しかしテザリングはバッテリーを激しく消耗させやすいというデメリットもあります。モバイル通信をしながらルーターの役割を担うことになるので、バッテリー使用量が確実に増えます。バッテリーの劣化は、充電・放電のサイクル数次第となっています。そのためスマホをテザリングに使うと、結果としてバッテリー劣化が早くなってしまうのです。テザリングを行っていない時でも、電池の減りが早くなってしまうでしょう
スマホの早期の買い替えや、バッテリー交換の頻度が上がってしまうかもしれません。とくに家族で無線電波を共有する場合には、5Gのテザリングよりも光回線の方がおすすめです。
5Gと光回線の併用・共存がベスト
5Gは無線のモバイル回線で、光回線はWi-Fiなどもありますが、基本は有線の固定回線です。インターネットに接続できる通信システムという点は同じですが、それぞれ接続する仕組みが異なっています。さらに現状は5Gの対応エリアが限定されていることもあり、単純に光回線の代わりになるとは言えません。5Gの普及後も、通信システムの性質の違い上、光回線との併用で利用するケースが多いのではないかと予想されます。光回線と5Gは、併用・共存することで、お互いのメリットを活かせる存在だと言えるでしょう。
電波
5G電波は高い周波数が割り当てられています。周波数は高ければ高いほど直進性を持ち、ビルなどの障害物に弱くなります。屋内でも障害物の影響を受けやすくなるのでは、という懸念の声もうかがえます。光回線なら屋内でも通信速度や品質が安定しています。またデータ容量に制限もないので、心行くまでネット通信が楽しめるでしょう。
速度
サービス提供エリアも、光回線ならほぼ全国を網羅しています。5Gには高速通信というメリットがありますが、利用環境、場所、時間帯を考慮すれば、光回線の方が適しているケースも少なくありません。また次世代通信方式のIPv6接続なら、ユーザー増加や時間帯による遅延の影響も防いでくれるので、速度問題も改善するでしょう。
安定性
光回線は有線接続なので、安定性が高いというのが最大のメリットと言えます。ゲームや動画視聴、さらには最近話題のオンライン会議など、速度低下や切断が問題視される分野は少なくありません。使用用途によっては、回線の安定性が何よりも重要視されるでしょう。安定した通信を確保したいのであれば、無線の5Gより光回線がおすすめです。
まとめ
今回は5Gと光回線の速度や、その他特筆すべき事柄を比較して参りました。
5Gは理論・実測ともに高速通信が期待されています。光回線に比べても遥かに早く、利用にあたり開通工事が必要ないのもメリットと言えます。しかし現状では対応エリアが限られているので、全国どこでも利用できるわけではありません。またモバイル回線なので、有線である光回線ほど安定性の高い通信が行えないというリスクも指摘されています。

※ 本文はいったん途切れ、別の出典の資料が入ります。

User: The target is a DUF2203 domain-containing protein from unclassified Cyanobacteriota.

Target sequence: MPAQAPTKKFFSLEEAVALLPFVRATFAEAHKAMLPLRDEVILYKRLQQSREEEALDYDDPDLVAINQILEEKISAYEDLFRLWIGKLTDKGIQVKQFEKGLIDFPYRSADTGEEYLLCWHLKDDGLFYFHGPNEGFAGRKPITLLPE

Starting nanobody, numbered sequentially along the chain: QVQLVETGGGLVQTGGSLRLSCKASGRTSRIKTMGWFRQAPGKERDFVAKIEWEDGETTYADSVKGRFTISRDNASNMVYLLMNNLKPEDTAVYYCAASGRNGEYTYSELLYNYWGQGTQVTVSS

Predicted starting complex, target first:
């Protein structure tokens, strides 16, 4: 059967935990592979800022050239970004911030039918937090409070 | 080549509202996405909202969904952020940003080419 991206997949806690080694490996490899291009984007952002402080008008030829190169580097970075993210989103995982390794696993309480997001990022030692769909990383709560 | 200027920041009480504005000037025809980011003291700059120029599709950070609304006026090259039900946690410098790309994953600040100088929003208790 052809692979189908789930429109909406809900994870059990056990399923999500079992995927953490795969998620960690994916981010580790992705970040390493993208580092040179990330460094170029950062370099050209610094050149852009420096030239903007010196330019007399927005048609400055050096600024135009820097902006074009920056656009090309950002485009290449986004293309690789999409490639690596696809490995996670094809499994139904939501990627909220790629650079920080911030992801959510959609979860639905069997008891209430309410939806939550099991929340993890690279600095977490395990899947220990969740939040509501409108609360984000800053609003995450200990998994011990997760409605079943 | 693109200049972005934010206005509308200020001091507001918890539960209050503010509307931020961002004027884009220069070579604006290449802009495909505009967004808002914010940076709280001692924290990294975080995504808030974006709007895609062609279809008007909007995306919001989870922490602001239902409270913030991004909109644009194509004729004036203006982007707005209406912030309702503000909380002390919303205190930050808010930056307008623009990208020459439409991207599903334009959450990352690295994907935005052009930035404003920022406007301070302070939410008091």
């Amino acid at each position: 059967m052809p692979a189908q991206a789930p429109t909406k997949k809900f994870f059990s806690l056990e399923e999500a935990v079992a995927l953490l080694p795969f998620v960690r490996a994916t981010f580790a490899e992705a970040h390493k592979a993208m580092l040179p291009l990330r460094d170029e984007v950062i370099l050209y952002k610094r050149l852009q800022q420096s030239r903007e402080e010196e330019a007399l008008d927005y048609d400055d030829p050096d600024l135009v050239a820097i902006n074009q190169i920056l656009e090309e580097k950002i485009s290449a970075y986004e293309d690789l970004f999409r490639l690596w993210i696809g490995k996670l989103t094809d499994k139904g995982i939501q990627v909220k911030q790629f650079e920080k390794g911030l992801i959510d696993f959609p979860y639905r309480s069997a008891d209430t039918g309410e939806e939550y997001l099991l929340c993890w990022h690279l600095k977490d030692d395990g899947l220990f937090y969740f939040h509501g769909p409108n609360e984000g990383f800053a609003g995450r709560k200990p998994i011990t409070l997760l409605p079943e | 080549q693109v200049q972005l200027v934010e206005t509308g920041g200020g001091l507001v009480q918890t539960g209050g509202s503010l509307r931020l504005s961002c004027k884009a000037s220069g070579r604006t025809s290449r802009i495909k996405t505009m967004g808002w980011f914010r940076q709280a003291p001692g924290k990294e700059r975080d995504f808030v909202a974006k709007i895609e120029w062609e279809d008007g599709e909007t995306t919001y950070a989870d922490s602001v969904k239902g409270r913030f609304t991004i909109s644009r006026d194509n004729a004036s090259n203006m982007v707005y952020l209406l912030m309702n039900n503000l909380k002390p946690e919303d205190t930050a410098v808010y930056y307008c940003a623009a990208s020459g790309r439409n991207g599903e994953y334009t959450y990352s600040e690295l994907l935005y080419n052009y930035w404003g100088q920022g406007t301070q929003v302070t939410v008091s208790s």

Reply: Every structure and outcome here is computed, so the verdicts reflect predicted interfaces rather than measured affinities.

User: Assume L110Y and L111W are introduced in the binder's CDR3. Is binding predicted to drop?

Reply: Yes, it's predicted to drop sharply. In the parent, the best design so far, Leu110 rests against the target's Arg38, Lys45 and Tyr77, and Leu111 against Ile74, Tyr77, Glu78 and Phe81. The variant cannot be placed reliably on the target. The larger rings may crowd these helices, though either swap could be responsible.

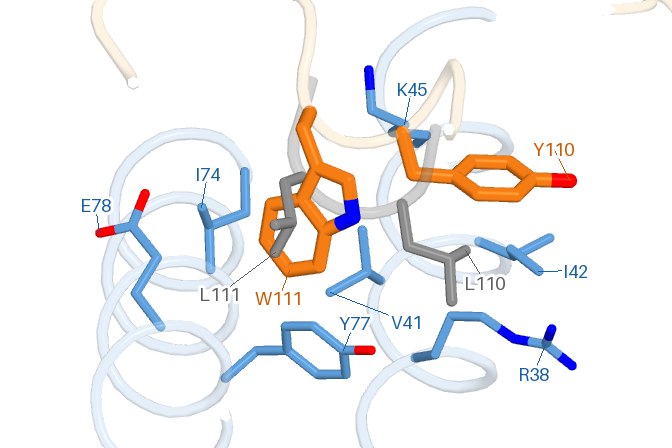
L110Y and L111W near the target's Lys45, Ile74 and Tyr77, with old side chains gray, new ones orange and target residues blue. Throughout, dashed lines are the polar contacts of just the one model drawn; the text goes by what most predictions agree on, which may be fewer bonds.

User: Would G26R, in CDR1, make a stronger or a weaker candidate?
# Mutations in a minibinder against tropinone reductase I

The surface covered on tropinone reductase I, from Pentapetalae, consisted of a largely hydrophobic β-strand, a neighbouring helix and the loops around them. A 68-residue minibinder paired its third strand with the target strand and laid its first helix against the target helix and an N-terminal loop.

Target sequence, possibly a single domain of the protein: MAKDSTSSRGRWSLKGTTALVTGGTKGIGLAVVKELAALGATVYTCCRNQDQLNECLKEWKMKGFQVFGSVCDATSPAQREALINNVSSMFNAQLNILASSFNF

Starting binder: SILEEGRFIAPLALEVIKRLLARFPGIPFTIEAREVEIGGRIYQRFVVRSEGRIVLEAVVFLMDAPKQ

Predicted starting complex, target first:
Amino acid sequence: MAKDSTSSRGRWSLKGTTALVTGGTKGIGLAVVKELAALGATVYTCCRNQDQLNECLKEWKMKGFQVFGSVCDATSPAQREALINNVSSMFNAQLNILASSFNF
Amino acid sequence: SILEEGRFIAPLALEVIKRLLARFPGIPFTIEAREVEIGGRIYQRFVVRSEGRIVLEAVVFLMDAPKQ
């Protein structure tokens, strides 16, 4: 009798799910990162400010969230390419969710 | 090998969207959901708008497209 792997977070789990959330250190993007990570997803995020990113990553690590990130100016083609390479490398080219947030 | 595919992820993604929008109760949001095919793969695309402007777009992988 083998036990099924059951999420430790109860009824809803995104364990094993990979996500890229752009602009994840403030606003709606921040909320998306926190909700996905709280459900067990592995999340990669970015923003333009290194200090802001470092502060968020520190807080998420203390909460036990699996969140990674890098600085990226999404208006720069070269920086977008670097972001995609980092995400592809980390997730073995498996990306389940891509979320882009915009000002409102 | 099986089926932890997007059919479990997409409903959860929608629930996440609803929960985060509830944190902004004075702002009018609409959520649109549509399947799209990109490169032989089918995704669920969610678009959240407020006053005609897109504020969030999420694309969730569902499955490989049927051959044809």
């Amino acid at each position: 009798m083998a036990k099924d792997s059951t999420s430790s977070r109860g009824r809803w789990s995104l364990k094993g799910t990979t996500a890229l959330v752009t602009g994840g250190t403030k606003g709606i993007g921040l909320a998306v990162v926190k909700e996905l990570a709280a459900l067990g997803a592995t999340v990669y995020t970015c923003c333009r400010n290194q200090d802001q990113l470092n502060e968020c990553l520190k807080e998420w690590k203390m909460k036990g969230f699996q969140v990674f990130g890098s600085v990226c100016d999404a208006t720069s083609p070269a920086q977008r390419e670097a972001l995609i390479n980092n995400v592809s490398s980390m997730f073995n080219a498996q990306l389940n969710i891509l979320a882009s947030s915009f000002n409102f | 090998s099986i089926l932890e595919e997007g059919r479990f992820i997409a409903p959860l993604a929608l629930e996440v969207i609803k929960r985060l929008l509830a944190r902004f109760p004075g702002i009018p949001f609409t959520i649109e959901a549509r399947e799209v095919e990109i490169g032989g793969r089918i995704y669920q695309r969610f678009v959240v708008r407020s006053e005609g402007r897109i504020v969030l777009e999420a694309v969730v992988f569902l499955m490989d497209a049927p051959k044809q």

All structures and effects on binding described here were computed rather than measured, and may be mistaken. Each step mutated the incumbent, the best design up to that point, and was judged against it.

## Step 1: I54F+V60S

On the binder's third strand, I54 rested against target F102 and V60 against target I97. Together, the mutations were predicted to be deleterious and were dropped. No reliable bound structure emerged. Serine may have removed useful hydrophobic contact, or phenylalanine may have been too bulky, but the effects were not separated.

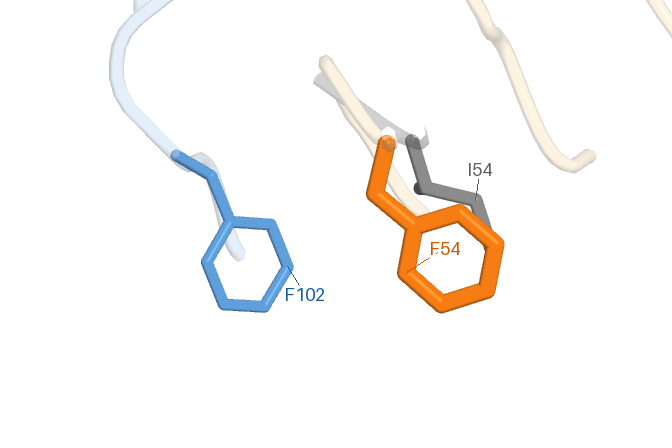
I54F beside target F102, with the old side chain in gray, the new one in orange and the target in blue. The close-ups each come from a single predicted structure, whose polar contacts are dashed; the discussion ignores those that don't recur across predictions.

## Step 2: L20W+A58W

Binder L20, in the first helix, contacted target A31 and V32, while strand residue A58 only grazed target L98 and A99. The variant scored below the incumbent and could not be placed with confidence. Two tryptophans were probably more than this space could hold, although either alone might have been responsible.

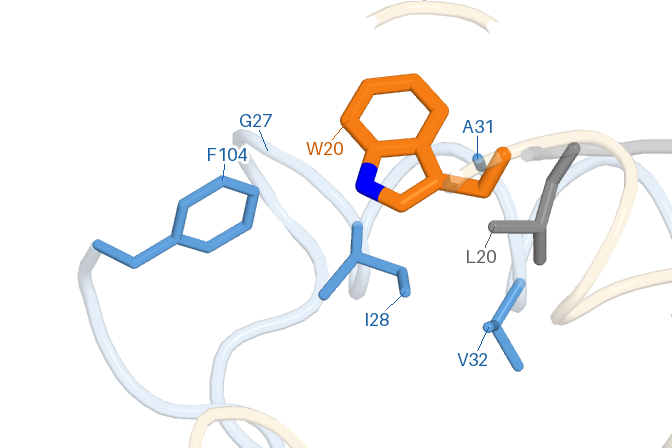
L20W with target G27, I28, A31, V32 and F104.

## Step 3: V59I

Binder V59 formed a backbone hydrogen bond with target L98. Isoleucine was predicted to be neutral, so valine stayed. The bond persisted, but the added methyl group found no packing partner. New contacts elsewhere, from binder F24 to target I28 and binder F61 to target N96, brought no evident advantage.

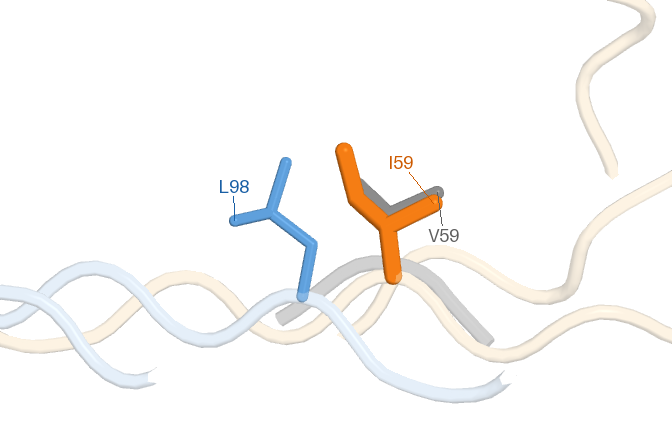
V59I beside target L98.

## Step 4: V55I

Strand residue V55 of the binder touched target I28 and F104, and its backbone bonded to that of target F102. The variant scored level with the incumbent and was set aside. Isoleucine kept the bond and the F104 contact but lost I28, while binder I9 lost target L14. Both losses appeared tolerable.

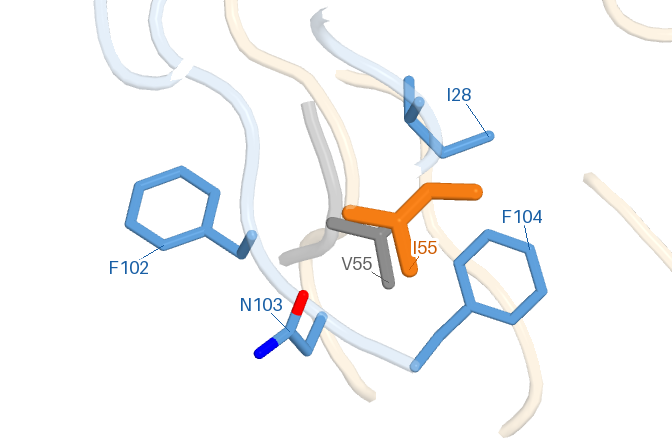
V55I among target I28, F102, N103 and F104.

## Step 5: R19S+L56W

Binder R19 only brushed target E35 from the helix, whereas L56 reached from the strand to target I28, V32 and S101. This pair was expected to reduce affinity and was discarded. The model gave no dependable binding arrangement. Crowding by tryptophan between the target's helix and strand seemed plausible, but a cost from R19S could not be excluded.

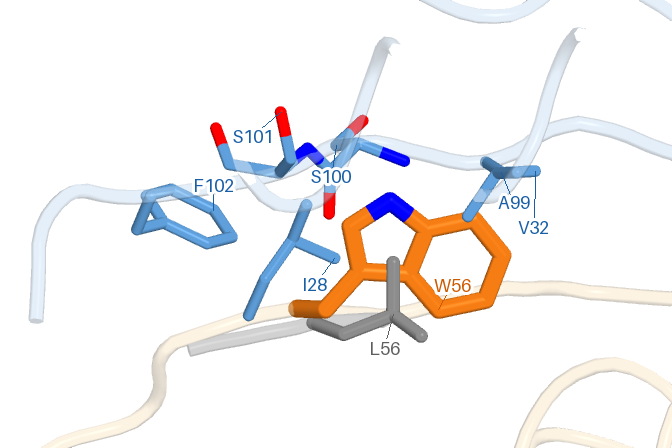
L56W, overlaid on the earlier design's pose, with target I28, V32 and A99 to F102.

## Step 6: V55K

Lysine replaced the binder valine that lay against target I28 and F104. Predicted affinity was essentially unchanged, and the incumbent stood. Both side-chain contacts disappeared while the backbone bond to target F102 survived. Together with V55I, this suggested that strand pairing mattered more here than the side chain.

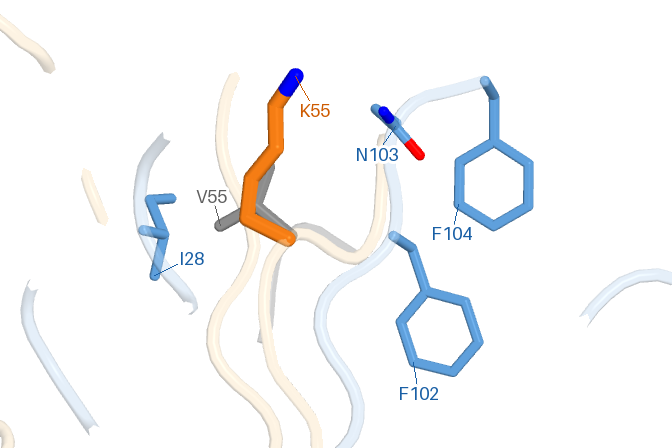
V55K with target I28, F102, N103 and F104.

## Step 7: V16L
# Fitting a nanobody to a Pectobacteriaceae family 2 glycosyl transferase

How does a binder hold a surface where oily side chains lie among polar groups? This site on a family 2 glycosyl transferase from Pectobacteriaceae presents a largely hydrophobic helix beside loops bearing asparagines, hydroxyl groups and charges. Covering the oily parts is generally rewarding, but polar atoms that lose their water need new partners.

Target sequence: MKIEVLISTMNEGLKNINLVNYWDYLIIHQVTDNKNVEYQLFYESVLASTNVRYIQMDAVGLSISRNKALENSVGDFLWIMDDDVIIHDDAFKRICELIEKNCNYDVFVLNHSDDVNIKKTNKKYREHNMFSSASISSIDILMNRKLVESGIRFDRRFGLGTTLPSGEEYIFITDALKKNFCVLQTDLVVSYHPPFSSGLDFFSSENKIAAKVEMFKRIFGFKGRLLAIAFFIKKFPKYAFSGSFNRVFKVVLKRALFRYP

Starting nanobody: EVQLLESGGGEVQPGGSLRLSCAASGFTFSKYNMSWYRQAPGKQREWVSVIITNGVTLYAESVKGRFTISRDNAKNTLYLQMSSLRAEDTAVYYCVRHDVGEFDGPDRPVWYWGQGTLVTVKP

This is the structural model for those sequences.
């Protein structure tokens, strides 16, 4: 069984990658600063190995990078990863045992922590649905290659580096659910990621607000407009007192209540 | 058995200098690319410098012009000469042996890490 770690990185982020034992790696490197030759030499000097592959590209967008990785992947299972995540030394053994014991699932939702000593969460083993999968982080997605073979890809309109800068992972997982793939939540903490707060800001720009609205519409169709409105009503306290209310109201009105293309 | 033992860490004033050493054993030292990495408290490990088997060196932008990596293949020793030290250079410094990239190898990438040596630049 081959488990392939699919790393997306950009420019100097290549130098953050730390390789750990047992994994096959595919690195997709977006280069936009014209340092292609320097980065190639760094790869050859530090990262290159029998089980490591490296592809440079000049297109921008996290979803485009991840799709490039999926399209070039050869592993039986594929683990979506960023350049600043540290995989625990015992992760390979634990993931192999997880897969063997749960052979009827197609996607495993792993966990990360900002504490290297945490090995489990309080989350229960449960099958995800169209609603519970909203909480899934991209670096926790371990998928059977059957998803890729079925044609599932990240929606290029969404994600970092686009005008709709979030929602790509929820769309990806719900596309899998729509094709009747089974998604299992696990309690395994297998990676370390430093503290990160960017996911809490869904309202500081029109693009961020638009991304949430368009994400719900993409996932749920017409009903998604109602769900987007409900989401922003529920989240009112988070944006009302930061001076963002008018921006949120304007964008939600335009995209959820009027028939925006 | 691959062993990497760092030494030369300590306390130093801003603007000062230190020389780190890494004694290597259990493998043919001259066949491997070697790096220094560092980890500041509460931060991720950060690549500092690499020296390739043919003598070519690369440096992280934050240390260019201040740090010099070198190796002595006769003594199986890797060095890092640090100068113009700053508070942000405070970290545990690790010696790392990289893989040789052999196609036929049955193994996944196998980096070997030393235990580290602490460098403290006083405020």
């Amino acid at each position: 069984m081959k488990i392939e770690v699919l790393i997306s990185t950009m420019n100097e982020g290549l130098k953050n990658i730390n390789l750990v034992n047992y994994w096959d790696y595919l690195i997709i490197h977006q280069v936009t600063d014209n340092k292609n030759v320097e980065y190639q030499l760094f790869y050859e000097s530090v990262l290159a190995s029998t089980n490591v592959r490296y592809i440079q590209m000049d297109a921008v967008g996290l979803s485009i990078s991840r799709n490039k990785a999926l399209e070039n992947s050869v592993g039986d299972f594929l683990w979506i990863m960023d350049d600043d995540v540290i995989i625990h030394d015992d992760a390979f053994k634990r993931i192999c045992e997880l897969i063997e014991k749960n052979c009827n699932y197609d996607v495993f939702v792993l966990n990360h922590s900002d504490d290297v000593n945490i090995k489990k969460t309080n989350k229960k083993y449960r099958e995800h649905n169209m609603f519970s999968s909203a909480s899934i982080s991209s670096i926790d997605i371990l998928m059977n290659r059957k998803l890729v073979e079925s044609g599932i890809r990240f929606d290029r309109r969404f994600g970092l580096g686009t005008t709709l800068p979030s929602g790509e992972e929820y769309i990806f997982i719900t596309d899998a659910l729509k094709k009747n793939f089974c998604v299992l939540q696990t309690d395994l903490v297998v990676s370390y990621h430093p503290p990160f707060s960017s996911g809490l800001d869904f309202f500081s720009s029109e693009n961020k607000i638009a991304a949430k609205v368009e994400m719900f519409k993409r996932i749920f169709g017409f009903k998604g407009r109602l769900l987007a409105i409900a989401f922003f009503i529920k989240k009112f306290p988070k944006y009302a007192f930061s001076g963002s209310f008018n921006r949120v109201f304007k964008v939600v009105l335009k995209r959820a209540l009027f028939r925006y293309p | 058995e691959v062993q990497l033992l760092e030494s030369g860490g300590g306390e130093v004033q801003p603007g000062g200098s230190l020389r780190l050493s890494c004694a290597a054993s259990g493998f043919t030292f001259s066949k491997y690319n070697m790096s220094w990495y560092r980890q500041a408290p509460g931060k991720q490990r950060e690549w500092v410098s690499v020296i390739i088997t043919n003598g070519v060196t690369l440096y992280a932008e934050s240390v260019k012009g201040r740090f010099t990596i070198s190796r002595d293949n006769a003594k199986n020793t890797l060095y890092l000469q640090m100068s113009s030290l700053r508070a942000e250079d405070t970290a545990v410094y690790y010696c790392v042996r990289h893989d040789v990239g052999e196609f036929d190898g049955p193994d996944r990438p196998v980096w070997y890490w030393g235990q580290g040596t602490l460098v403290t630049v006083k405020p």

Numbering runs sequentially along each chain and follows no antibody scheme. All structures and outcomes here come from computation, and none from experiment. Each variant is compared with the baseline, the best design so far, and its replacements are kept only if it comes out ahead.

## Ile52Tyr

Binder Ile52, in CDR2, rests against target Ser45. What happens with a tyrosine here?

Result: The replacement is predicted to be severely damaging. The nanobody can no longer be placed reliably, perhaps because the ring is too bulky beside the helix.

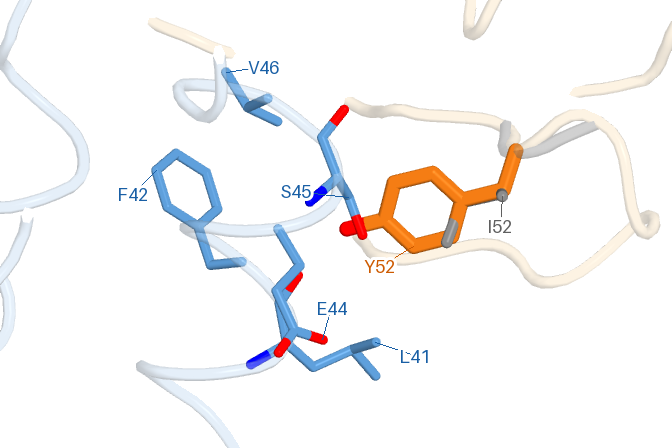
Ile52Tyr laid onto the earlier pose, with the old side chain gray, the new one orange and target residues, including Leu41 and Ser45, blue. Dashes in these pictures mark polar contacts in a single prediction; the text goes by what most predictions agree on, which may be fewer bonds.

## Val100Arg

5Gと光回線は、お互いの長所・短所を補い合う存在だと言えるでしょう。将来的には5Gが通信規格の主流になると目されていますが、光回線は5Gと併用する上で有効な手段として残っていくと考えられます。快適な通信環境を確保するのであれば、どちらか一方を選ぶのではなく、5Gと光回線の共存を検討してみてはいかがでしょうか。